Copy each line below that includes "predictions".

Items listed in a dataset:
────────

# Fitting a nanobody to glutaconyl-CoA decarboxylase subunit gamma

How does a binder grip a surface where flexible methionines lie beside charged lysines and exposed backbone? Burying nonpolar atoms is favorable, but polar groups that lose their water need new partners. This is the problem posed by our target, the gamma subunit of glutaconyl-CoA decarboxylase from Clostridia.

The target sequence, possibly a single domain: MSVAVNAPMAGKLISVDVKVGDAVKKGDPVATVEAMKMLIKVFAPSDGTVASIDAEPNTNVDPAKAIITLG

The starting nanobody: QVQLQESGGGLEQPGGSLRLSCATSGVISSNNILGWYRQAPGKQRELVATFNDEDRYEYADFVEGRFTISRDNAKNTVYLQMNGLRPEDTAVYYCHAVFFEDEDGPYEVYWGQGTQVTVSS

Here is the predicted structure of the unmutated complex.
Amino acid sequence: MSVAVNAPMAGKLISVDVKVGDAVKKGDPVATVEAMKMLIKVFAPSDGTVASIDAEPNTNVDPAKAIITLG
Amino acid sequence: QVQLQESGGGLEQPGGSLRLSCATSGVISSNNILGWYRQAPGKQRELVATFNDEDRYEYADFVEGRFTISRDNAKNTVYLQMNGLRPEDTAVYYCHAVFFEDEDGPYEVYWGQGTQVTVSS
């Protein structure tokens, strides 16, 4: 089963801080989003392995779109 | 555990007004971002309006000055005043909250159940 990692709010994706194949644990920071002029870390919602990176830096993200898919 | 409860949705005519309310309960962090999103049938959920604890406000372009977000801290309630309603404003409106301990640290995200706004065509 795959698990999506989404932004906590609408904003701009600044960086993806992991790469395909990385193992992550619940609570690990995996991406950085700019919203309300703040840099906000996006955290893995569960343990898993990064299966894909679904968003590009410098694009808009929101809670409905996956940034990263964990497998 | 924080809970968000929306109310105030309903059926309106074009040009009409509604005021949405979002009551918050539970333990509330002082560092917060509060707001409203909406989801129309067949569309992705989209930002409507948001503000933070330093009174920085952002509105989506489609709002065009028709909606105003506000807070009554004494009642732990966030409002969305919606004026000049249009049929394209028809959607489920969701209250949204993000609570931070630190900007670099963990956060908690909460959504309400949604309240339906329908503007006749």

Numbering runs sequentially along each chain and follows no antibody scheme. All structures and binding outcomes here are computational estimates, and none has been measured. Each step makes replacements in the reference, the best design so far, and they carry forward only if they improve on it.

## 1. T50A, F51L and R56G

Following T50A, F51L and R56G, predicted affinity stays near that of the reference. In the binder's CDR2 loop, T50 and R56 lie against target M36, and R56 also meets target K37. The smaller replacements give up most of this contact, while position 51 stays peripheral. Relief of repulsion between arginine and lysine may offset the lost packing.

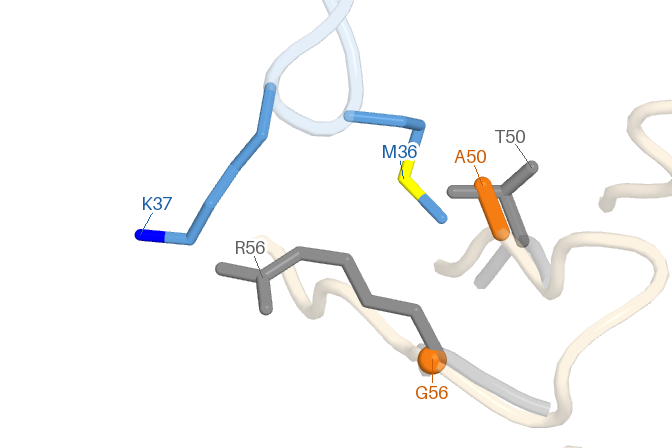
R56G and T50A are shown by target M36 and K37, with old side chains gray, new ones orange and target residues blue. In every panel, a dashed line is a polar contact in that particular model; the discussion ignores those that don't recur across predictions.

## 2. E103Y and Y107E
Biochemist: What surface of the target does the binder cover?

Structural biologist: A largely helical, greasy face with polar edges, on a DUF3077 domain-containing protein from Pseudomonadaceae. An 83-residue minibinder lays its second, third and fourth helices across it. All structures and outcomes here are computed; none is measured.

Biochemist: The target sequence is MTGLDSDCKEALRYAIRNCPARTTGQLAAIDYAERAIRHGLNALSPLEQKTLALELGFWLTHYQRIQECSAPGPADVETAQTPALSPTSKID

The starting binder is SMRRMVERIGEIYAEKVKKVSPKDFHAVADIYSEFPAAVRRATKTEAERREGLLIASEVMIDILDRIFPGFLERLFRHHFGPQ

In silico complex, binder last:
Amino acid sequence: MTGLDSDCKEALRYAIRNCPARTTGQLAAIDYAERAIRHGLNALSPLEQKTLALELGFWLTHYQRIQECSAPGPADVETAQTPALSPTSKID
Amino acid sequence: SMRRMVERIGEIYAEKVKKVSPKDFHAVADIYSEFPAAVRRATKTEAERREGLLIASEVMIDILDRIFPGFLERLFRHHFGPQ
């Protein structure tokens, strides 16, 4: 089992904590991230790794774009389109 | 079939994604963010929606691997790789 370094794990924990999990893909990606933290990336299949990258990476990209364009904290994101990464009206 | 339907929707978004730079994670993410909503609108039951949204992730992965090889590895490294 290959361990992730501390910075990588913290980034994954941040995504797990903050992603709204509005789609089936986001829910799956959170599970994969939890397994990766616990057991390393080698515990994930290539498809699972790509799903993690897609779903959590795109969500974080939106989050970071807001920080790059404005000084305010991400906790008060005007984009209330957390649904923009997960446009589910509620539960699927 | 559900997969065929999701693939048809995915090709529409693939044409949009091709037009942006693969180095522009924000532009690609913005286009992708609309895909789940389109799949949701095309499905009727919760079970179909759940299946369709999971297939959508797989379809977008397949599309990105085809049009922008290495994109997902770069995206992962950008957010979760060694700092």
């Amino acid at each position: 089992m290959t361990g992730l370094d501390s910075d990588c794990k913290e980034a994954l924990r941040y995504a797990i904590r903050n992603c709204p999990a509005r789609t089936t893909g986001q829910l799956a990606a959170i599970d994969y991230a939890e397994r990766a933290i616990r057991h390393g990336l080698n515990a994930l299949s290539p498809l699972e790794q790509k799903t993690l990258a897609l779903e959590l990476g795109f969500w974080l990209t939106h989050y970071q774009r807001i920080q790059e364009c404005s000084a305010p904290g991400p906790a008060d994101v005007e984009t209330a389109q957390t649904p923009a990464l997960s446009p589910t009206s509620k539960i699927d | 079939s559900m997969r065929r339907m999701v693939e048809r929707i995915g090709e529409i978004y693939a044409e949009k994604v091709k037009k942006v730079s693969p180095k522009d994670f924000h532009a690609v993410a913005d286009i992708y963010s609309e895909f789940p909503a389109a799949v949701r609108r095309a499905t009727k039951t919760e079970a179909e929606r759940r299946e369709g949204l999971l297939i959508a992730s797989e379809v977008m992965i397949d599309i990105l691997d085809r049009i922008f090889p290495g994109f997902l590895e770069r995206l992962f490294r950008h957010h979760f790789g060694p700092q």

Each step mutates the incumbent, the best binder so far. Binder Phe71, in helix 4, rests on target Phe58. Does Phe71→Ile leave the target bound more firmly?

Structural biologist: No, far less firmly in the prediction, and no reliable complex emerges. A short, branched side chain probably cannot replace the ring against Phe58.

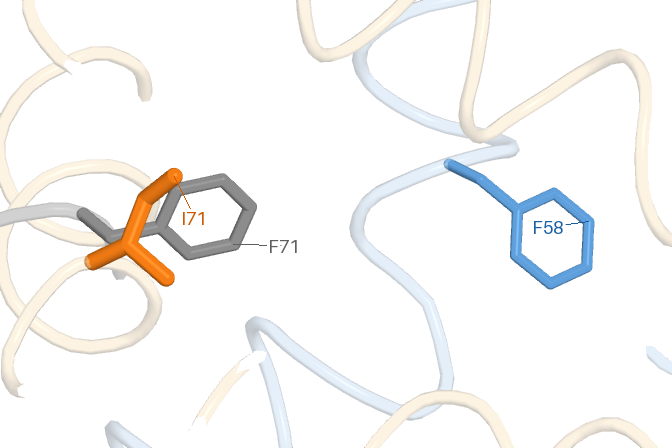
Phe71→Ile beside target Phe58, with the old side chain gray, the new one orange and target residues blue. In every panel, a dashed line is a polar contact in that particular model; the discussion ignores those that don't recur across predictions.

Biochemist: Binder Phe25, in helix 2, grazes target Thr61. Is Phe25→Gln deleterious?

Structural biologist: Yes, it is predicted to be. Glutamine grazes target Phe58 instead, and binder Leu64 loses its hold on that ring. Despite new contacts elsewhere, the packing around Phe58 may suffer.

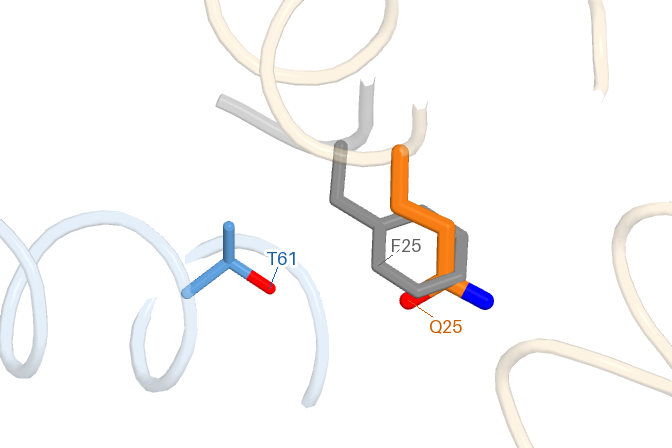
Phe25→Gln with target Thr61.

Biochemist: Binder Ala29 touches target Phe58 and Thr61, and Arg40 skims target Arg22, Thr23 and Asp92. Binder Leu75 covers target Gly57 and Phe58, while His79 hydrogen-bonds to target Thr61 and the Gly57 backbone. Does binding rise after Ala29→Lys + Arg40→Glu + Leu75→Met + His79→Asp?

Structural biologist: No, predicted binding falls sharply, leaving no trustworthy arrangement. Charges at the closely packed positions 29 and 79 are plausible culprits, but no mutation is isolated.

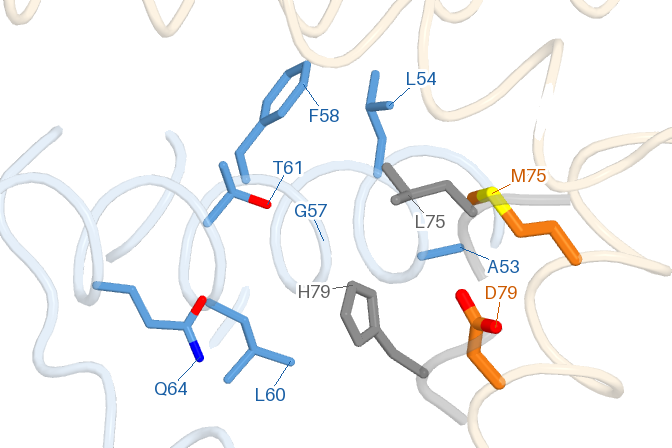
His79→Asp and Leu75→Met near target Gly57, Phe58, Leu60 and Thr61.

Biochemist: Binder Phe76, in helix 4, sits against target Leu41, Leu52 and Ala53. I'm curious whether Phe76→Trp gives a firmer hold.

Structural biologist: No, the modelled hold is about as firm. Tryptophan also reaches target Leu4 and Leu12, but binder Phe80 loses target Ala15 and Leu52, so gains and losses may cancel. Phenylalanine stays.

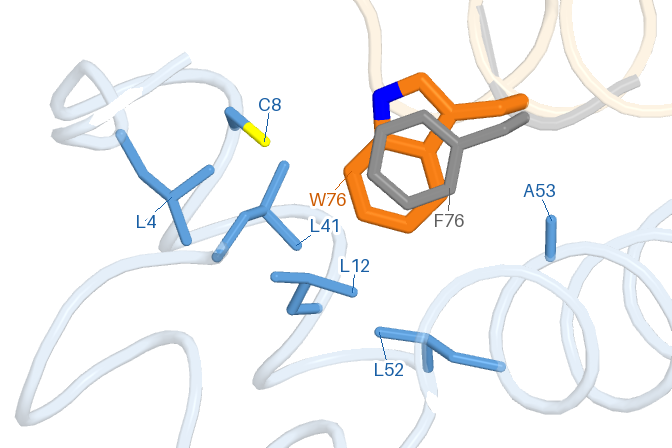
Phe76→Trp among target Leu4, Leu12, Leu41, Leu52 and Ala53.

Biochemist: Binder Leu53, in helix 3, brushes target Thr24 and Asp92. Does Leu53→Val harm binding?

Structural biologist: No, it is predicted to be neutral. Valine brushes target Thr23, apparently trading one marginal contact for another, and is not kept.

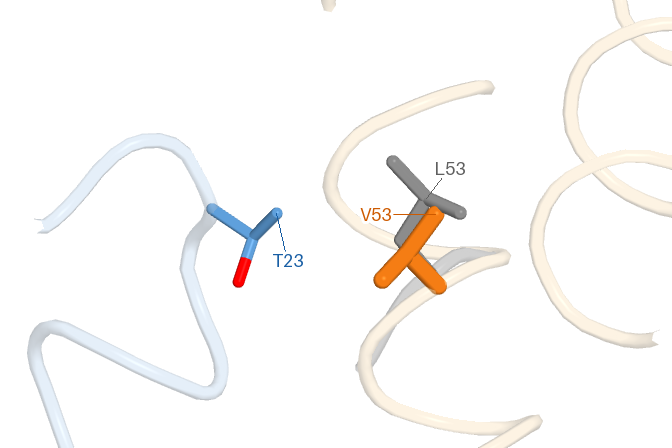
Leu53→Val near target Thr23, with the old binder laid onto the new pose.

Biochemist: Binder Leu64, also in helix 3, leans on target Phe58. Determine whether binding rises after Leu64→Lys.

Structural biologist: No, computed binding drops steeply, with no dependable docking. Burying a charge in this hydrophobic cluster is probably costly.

────────

▶ RESPONSE TO THIS EXERCISE
R56G and T50A are shown by target M36 and K37, with old side chains gray, new ones orange and target residues blue. In every panel, a dashed line is a polar contact in that particular model; the discussion ignores those that don't recur across predictions.
Phe71→Ile beside target Phe58, with the old side chain gray, the new one orange and target residues blue. In every panel, a dashed line is a polar contact in that particular model; the discussion ignores those that don't recur across predictions.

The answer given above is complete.